[Records excerpted from a collection]
* * * * *
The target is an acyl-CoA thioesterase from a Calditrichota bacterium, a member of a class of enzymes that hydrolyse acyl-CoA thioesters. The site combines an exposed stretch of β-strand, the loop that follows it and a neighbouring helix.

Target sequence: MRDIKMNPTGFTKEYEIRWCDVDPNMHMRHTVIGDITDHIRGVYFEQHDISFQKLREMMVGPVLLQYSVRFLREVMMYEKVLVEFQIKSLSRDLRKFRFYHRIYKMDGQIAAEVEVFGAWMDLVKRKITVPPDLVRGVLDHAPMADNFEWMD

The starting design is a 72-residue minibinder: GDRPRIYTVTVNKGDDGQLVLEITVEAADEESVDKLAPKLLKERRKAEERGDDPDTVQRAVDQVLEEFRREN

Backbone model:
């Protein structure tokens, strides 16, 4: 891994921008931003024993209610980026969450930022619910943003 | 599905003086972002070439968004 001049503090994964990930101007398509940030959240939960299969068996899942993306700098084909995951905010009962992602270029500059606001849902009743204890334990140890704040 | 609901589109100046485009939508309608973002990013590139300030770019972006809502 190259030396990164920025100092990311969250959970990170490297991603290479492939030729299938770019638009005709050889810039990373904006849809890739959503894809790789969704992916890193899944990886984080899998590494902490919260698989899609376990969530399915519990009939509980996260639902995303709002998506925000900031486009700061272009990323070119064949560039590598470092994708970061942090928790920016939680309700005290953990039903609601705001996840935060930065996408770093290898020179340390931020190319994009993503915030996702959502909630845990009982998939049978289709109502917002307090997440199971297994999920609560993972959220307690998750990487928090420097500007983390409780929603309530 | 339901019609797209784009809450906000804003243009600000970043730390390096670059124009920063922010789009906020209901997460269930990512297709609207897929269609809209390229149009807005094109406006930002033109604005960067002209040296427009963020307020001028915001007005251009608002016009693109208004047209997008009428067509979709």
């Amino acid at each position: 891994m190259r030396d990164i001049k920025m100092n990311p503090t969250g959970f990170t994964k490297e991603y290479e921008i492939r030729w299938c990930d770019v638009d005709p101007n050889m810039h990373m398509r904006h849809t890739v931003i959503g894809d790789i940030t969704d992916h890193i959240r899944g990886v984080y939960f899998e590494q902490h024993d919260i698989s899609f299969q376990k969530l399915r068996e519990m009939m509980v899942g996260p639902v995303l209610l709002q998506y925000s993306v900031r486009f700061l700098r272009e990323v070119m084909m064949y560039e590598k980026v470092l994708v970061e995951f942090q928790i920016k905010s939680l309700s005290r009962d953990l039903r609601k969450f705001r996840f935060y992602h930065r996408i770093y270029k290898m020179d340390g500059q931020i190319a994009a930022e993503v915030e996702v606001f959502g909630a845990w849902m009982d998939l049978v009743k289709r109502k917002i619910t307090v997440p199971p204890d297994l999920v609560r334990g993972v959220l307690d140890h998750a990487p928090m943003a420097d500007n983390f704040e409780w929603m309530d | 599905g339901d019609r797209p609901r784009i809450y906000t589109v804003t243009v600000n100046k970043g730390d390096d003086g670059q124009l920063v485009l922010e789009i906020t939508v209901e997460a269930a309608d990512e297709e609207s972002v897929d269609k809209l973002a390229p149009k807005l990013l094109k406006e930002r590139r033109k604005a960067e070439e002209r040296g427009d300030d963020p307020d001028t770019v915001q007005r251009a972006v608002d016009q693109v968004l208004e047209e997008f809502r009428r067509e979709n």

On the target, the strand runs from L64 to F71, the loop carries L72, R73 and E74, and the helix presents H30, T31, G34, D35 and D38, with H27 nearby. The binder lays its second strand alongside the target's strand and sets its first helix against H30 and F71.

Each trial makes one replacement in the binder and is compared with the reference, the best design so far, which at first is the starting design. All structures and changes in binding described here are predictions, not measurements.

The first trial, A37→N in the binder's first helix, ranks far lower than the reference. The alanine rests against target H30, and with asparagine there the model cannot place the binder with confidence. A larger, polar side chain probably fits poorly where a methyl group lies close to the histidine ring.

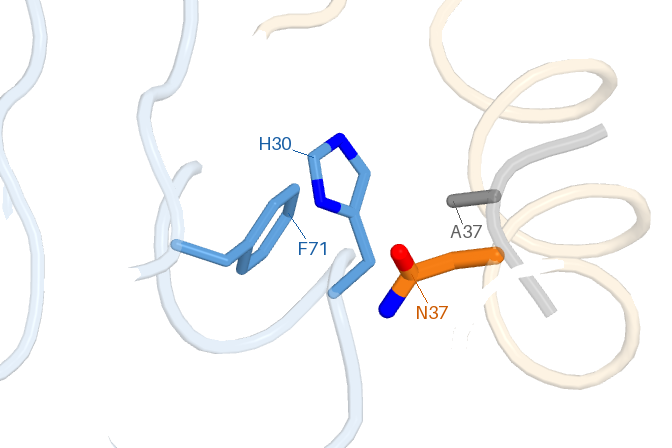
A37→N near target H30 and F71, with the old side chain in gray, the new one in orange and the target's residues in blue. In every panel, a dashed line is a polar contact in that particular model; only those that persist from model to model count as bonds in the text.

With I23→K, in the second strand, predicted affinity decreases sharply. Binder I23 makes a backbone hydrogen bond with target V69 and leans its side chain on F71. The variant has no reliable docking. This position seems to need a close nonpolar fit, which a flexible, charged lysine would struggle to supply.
* * * * *
Prompt
Only the lines from the one with "The first trial, A37→N" through the last line above belong in the answer. Reproduce them exactly, without the pictures.

Written response
The first trial, A37→N in the binder's first helix, ranks far lower than the reference. The alanine rests against target H30, and with asparagine there the model cannot place the binder with confidence. A larger, polar side chain probably fits poorly where a methyl group lies close to the histidine ring.

A37→N near target H30 and F71, with the old side chain in gray, the new one in orange and the target's residues in blue. In every panel, a dashed line is a polar contact in that particular model; only those that persist from model to model count as bonds in the text.

With I23→K, in the second strand, predicted affinity decreases sharply. Binder I23 makes a backbone hydrogen bond with target V69 and leans its side chain on F71. The variant has no reliable docking. This position seems to need a close nonpolar fit, which a flexible, charged lysine would struggle to supply.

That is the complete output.